- _WORK REQUIRED_
Go through the data from its first line and retype each line, stopping once the line containing "Structure prediction before" has been retyped.

************

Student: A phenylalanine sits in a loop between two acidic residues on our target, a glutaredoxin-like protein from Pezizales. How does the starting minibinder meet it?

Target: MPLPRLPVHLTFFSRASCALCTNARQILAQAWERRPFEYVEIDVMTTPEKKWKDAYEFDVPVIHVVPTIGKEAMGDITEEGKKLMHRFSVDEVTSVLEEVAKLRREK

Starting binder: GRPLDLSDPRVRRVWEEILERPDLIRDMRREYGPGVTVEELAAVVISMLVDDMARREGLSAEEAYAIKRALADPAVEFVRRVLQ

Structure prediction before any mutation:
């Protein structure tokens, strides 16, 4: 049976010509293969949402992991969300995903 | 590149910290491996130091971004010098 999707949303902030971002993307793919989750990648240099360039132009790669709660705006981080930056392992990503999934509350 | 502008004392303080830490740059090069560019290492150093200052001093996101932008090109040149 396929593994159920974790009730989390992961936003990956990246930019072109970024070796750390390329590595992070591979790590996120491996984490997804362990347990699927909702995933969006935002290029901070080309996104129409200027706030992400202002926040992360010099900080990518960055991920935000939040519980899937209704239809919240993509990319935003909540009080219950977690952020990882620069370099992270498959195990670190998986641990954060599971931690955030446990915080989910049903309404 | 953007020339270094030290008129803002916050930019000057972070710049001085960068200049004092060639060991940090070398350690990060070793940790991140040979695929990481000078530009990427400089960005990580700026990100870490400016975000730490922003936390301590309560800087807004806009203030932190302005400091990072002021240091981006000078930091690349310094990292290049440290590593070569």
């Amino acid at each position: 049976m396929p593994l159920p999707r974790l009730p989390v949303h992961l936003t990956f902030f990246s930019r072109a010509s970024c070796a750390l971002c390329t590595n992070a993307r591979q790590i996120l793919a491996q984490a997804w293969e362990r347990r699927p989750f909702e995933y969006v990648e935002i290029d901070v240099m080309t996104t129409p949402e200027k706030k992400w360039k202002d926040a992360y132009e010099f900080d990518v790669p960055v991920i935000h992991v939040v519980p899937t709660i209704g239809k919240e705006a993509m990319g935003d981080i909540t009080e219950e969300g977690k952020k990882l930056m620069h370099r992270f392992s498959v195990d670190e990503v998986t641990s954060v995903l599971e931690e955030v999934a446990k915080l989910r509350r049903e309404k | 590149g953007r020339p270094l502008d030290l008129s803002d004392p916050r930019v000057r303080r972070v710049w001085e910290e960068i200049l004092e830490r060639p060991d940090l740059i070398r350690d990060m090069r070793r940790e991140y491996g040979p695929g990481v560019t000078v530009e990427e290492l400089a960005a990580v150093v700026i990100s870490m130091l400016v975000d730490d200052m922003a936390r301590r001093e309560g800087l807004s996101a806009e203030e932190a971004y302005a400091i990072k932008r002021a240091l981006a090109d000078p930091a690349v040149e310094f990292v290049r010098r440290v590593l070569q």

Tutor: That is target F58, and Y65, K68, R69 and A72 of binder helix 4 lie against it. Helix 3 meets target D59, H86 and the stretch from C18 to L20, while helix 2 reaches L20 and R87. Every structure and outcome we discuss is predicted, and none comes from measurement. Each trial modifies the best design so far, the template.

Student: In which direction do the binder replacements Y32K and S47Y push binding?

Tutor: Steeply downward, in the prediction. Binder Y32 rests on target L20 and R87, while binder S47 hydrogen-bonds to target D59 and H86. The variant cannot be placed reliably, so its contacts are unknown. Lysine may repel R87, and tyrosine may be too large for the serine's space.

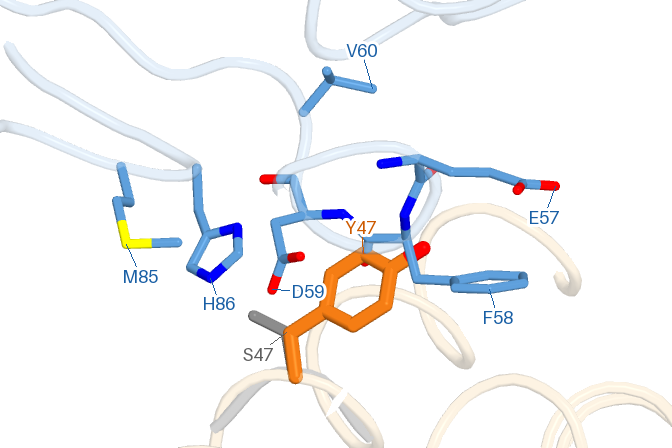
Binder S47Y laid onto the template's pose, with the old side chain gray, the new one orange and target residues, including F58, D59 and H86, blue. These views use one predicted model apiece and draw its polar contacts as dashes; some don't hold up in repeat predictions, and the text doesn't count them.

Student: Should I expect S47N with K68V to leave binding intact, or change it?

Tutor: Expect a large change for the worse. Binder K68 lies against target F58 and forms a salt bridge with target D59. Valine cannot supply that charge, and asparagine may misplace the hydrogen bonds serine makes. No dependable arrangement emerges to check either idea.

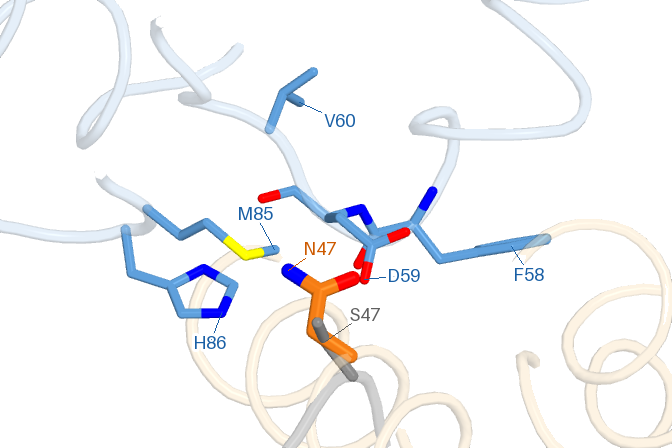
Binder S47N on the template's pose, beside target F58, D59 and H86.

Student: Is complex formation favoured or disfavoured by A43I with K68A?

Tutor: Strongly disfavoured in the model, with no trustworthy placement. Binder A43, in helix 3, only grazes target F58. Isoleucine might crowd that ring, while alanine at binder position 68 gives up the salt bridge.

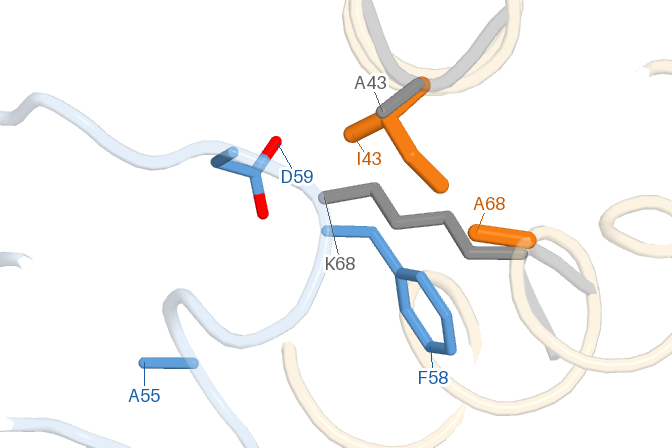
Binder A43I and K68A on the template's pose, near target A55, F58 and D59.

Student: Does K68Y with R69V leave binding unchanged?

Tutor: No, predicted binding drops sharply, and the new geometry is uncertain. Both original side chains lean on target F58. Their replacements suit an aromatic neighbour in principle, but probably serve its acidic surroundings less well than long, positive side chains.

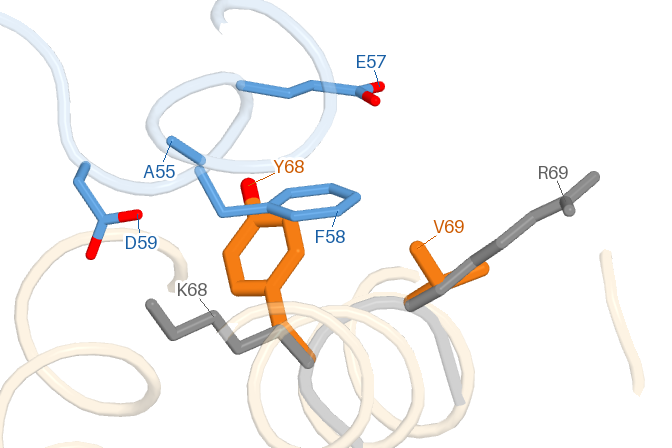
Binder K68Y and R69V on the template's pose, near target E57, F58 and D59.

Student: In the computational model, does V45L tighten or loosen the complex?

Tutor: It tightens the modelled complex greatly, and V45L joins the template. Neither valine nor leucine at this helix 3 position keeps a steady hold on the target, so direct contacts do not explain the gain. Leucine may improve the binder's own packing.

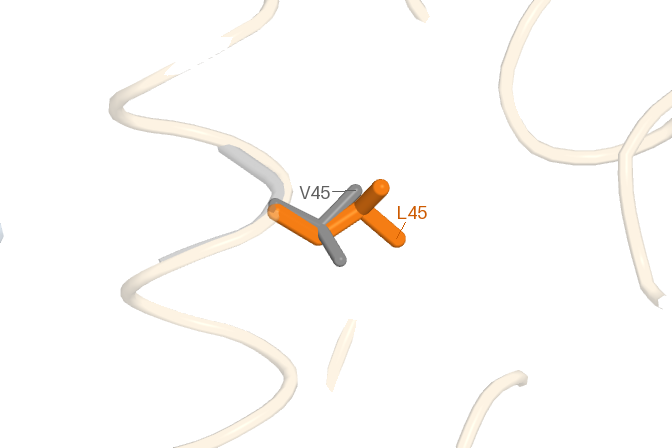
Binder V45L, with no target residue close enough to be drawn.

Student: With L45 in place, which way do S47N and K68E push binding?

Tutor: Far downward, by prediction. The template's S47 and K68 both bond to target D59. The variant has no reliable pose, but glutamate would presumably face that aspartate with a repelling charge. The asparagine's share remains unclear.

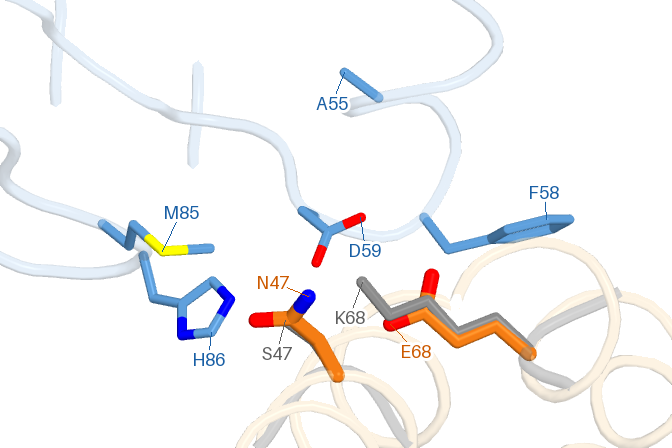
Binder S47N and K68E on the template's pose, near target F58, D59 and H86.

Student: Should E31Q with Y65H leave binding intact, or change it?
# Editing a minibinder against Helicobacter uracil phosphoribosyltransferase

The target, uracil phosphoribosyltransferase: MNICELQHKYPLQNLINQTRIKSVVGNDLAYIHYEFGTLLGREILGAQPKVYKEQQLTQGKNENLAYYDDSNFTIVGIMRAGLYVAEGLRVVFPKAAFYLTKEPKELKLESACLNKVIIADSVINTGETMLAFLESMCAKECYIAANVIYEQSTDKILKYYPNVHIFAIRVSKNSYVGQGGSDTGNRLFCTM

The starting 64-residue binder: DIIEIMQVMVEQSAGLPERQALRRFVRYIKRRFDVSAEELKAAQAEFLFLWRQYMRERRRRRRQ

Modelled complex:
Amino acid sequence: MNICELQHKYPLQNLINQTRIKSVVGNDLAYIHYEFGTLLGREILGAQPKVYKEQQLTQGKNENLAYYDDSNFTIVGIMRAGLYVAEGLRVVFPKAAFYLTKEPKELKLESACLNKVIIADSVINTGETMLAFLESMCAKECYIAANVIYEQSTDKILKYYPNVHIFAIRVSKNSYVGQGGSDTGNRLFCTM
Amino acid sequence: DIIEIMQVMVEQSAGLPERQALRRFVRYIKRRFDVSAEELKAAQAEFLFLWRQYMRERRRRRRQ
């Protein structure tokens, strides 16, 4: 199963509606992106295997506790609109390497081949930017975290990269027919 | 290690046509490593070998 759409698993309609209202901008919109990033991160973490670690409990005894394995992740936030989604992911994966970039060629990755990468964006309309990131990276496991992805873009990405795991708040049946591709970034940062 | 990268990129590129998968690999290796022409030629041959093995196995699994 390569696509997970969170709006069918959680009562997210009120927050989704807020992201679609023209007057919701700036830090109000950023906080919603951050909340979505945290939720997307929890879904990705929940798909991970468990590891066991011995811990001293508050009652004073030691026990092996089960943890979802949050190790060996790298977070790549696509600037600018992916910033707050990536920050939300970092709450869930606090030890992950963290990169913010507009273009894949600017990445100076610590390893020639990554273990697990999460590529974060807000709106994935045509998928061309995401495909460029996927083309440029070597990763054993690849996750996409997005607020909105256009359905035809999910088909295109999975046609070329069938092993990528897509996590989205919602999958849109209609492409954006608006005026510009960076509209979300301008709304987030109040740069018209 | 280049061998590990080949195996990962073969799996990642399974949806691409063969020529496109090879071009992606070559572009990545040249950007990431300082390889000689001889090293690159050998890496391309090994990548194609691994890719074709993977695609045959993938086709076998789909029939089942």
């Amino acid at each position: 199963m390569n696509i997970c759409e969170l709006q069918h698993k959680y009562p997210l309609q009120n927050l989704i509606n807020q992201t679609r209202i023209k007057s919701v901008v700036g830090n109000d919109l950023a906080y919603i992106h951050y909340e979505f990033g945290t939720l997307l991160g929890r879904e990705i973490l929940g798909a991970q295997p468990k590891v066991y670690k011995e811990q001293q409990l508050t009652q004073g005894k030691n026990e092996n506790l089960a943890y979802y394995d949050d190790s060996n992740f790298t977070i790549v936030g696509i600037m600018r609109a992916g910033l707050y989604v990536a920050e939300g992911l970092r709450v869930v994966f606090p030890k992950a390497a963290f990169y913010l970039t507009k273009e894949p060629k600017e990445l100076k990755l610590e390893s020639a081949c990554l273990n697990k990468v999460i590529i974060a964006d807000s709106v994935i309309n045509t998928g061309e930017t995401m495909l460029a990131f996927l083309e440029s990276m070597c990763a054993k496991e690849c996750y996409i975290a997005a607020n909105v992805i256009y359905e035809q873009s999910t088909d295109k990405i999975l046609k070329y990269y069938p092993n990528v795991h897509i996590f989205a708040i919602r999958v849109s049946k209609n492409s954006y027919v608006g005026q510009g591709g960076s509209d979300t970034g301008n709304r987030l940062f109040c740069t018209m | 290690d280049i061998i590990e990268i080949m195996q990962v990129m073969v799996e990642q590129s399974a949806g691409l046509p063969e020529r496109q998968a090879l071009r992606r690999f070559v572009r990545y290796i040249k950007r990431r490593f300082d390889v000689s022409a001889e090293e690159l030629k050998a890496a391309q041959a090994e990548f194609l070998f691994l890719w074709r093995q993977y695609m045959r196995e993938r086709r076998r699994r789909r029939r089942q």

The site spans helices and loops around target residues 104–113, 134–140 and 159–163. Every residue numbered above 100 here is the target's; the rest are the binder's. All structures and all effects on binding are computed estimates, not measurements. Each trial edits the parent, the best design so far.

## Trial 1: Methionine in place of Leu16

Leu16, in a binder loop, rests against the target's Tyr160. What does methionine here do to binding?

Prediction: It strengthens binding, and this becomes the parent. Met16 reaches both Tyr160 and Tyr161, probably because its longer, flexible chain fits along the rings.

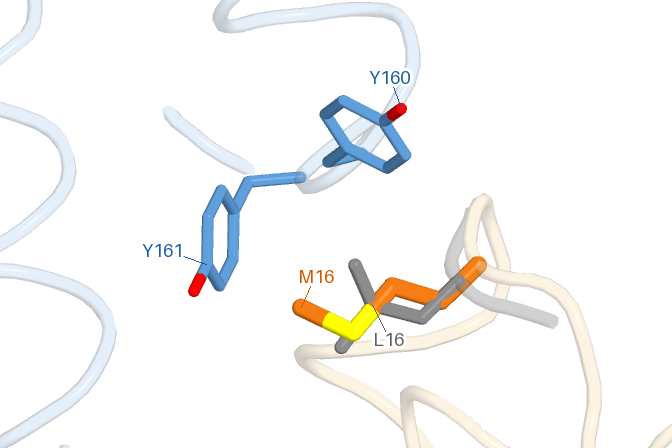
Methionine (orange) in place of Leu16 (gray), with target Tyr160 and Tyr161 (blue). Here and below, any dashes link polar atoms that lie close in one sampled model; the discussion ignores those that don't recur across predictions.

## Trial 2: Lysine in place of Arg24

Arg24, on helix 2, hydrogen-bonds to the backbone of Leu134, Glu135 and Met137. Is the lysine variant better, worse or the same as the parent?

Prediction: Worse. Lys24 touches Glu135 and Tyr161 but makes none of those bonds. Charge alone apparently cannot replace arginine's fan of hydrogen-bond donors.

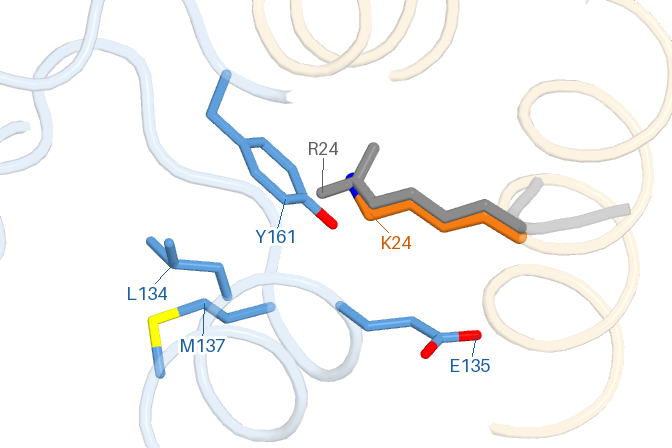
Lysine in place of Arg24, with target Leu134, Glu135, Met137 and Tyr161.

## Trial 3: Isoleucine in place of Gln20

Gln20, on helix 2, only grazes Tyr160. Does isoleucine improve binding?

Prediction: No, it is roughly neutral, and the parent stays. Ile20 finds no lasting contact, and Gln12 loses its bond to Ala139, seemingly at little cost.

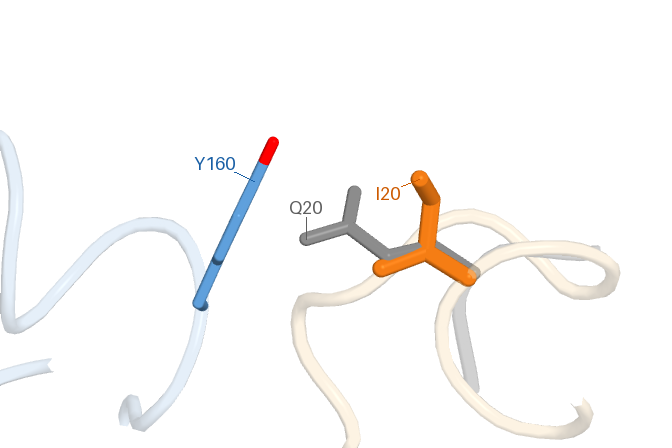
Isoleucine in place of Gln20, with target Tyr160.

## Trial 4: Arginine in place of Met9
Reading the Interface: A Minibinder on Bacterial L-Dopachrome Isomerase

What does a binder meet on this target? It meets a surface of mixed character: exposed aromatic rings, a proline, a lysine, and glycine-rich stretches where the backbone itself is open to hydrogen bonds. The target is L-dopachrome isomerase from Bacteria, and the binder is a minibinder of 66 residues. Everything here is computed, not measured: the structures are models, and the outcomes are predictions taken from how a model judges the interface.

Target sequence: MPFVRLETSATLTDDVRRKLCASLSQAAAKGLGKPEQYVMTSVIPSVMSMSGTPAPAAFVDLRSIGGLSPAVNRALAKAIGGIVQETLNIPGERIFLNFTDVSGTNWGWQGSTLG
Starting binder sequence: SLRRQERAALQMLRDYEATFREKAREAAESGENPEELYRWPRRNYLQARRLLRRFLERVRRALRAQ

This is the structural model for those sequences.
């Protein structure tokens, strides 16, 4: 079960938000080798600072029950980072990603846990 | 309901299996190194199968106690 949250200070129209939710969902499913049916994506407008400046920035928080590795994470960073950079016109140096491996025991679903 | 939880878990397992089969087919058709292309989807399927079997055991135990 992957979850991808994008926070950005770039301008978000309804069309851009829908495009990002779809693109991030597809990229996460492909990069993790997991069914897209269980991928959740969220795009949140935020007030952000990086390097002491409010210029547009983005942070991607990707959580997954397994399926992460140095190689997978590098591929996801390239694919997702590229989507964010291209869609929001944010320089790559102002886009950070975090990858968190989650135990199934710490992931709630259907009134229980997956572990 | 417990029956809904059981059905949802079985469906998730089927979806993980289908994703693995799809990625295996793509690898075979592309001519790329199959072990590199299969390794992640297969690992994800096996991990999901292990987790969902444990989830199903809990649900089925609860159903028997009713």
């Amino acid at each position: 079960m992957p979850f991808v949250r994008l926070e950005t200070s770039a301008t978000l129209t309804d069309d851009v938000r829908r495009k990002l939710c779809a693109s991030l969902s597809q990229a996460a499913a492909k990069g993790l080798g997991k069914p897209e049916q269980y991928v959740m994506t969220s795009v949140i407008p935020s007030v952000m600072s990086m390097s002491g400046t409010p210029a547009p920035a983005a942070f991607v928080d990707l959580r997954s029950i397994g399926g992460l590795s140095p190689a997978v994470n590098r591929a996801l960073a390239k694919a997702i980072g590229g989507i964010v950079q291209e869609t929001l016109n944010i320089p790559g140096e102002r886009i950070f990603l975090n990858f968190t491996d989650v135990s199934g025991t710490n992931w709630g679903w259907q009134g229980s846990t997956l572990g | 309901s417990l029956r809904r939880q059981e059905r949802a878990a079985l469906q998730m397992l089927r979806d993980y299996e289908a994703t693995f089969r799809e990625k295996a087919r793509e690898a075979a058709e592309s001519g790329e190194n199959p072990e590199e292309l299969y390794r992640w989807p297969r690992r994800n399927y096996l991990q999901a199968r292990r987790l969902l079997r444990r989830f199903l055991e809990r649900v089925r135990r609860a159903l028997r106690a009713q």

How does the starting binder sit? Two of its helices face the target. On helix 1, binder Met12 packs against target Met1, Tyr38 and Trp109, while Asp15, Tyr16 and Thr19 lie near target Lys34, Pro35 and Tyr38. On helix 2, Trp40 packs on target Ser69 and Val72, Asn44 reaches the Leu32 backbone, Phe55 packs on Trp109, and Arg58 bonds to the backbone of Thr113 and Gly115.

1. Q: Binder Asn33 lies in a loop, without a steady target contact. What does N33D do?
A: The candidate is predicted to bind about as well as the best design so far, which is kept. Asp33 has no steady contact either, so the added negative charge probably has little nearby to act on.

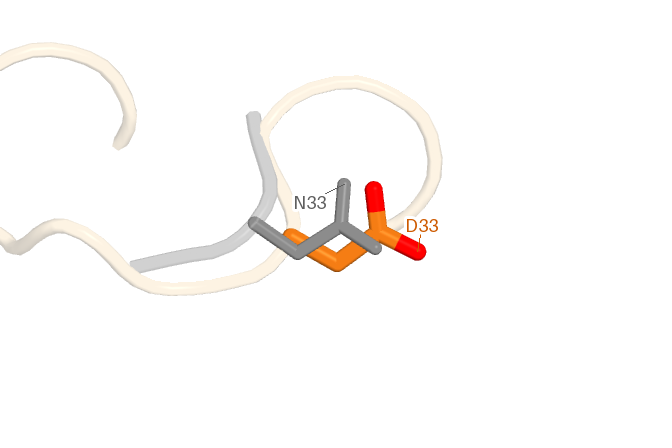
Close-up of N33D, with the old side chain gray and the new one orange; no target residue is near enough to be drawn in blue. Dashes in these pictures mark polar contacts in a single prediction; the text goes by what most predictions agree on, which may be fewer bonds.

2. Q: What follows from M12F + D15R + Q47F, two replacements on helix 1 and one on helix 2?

************

- _TASK RESULT_
Student: A phenylalanine sits in a loop between two acidic residues on our target, a glutaredoxin-like protein from Pezizales. How does the starting minibinder meet it?

Target: MPLPRLPVHLTFFSRASCALCTNARQILAQAWERRPFEYVEIDVMTTPEKKWKDAYEFDVPVIHVVPTIGKEAMGDITEEGKKLMHRFSVDEVTSVLEEVAKLRREK

Starting binder: GRPLDLSDPRVRRVWEEILERPDLIRDMRREYGPGVTVEELAAVVISMLVDDMARREGLSAEEAYAIKRALADPAVEFVRRVLQ

Structure prediction before any mutation:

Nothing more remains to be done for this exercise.